Grevillea longistyla is a species of flowering plant in the family Proteaceae and is endemic to Queensland in Australia. It is a shrub with divided leaves with linear lobes or simple, linear leaves, and groups of red to orange-red or bright pink flowers.

==Description==
Grevillea longistyla is a shrub that typically grows to a height of 1.5–5 m and forms a lignotuber. Its leaves are 120–300 mm long and either simple, or divided with two to six lobes, the leaves or lobes 1.5–4 mm wide but not sharply-pointed. The edges of the leaves are turned down or rolled under. The flowers are arranged in sometimes branched groups on a rachis usually 25–85 mm long and are red to orange-red or bright pink, the pistil usually 40–52 mm long. Flowering occurs in most months, peaking from August to November, and the fruit is an oblong follicle 10–14 mm long with a rough surface.

==Taxonomy==
Grevillea longistyla was first formally described in 1848 by William Jackson Hooker in Thomas Mitchell's Journal of an Expedition into the Interior of Tropical Australia. The specific epithet (longistyla) means "having a long style".
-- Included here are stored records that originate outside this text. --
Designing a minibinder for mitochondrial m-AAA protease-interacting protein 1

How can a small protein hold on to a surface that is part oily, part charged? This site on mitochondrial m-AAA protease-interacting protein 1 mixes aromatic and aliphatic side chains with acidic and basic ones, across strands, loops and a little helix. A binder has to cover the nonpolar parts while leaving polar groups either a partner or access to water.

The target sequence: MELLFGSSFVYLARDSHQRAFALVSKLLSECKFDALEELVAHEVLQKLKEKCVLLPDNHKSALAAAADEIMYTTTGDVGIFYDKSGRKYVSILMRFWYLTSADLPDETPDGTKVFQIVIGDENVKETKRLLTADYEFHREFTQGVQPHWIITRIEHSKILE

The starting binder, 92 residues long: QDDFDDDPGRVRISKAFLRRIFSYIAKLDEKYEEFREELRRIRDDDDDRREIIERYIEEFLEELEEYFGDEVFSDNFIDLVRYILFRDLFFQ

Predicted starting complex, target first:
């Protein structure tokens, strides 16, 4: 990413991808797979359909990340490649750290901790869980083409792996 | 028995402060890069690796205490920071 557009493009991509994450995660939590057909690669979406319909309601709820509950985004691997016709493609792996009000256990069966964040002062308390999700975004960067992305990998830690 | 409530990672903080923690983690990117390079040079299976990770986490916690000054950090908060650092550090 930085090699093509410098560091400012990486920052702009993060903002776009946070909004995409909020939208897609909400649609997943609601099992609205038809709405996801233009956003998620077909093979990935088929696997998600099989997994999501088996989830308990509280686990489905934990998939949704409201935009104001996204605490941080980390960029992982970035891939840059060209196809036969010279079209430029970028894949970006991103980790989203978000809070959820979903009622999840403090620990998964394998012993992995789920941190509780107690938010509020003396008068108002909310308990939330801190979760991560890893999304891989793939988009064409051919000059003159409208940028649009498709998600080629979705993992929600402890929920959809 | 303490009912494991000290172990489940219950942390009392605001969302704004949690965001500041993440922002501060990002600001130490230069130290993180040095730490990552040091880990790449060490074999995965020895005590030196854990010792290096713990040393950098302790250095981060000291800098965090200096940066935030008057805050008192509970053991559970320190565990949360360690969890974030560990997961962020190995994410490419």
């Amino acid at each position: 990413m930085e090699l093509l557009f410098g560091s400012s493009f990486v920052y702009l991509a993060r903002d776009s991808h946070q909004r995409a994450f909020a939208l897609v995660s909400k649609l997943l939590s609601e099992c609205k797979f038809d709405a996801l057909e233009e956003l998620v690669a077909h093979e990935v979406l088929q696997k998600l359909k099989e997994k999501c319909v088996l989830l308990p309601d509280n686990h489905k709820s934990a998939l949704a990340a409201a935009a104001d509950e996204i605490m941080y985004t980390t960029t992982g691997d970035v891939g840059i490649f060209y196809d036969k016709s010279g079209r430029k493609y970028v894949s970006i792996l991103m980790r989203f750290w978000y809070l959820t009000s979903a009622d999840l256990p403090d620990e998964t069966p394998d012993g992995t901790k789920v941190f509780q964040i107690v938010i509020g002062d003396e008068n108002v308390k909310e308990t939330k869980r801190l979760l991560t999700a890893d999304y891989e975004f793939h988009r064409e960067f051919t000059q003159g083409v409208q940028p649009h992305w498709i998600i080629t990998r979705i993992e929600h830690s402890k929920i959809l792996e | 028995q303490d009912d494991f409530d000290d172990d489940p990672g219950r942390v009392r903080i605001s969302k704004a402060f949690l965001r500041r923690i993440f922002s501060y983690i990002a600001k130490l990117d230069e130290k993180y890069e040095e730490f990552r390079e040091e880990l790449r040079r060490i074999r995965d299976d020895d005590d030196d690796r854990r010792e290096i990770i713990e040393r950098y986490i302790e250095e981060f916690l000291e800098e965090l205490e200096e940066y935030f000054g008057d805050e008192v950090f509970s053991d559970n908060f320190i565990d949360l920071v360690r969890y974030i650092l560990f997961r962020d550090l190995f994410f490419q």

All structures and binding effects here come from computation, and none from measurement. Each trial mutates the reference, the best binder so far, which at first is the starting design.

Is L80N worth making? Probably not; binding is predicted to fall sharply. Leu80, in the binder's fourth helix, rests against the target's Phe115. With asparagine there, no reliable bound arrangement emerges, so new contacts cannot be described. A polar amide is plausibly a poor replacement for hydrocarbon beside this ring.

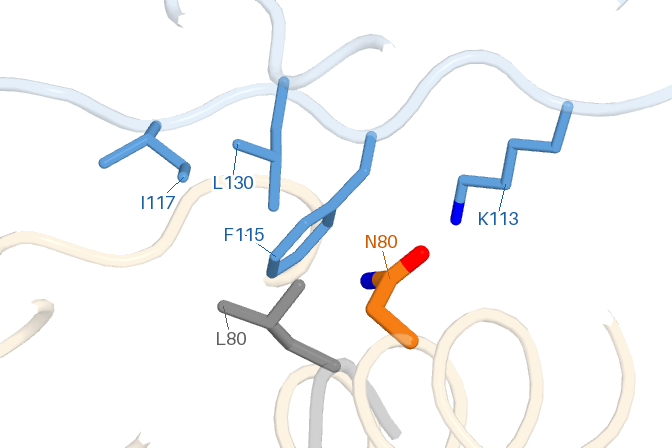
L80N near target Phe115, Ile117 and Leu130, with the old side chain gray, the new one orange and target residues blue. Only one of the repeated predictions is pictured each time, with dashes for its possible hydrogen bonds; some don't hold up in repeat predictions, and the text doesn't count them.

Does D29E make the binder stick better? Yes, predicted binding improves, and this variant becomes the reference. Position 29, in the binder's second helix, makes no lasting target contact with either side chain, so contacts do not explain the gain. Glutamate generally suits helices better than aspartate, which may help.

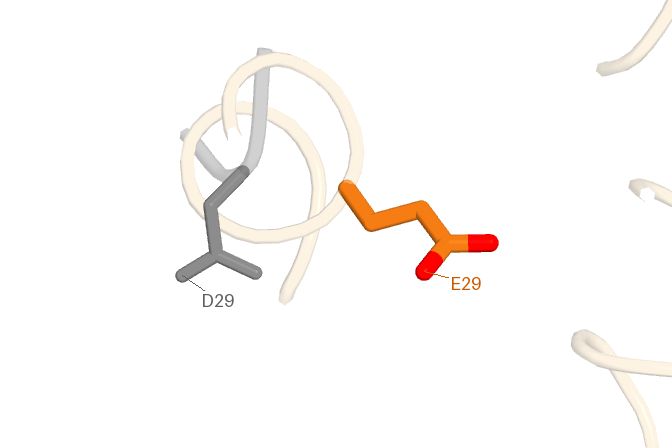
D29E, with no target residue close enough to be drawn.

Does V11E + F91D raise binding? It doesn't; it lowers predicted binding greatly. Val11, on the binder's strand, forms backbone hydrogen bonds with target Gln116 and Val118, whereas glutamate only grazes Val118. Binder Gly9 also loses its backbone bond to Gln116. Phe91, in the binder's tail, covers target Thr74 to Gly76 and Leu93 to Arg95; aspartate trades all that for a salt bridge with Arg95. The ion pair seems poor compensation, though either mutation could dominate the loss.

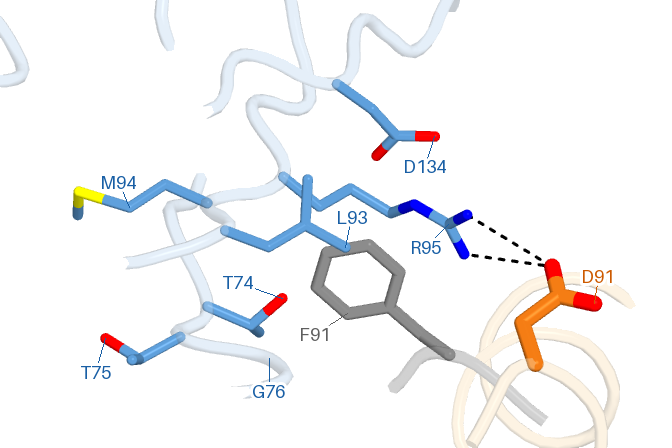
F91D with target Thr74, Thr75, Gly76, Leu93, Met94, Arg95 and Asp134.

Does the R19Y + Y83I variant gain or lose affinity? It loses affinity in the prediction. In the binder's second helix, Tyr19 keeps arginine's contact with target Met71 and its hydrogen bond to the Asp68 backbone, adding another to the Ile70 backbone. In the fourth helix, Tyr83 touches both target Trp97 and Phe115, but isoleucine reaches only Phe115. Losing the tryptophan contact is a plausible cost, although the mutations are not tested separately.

==Distribution and habitat==
This grevillea usually grows in woodland or forest and is found between Chinchilla, Gurulmundi and the Blackdown Tableland National Park in central and south-eastern Queensland.

==Conservation status==
Grevillea longistyla is listed as 'Least Concern' in the IUCN Red List and under the Queensland Government Nature Conservation Act 1992.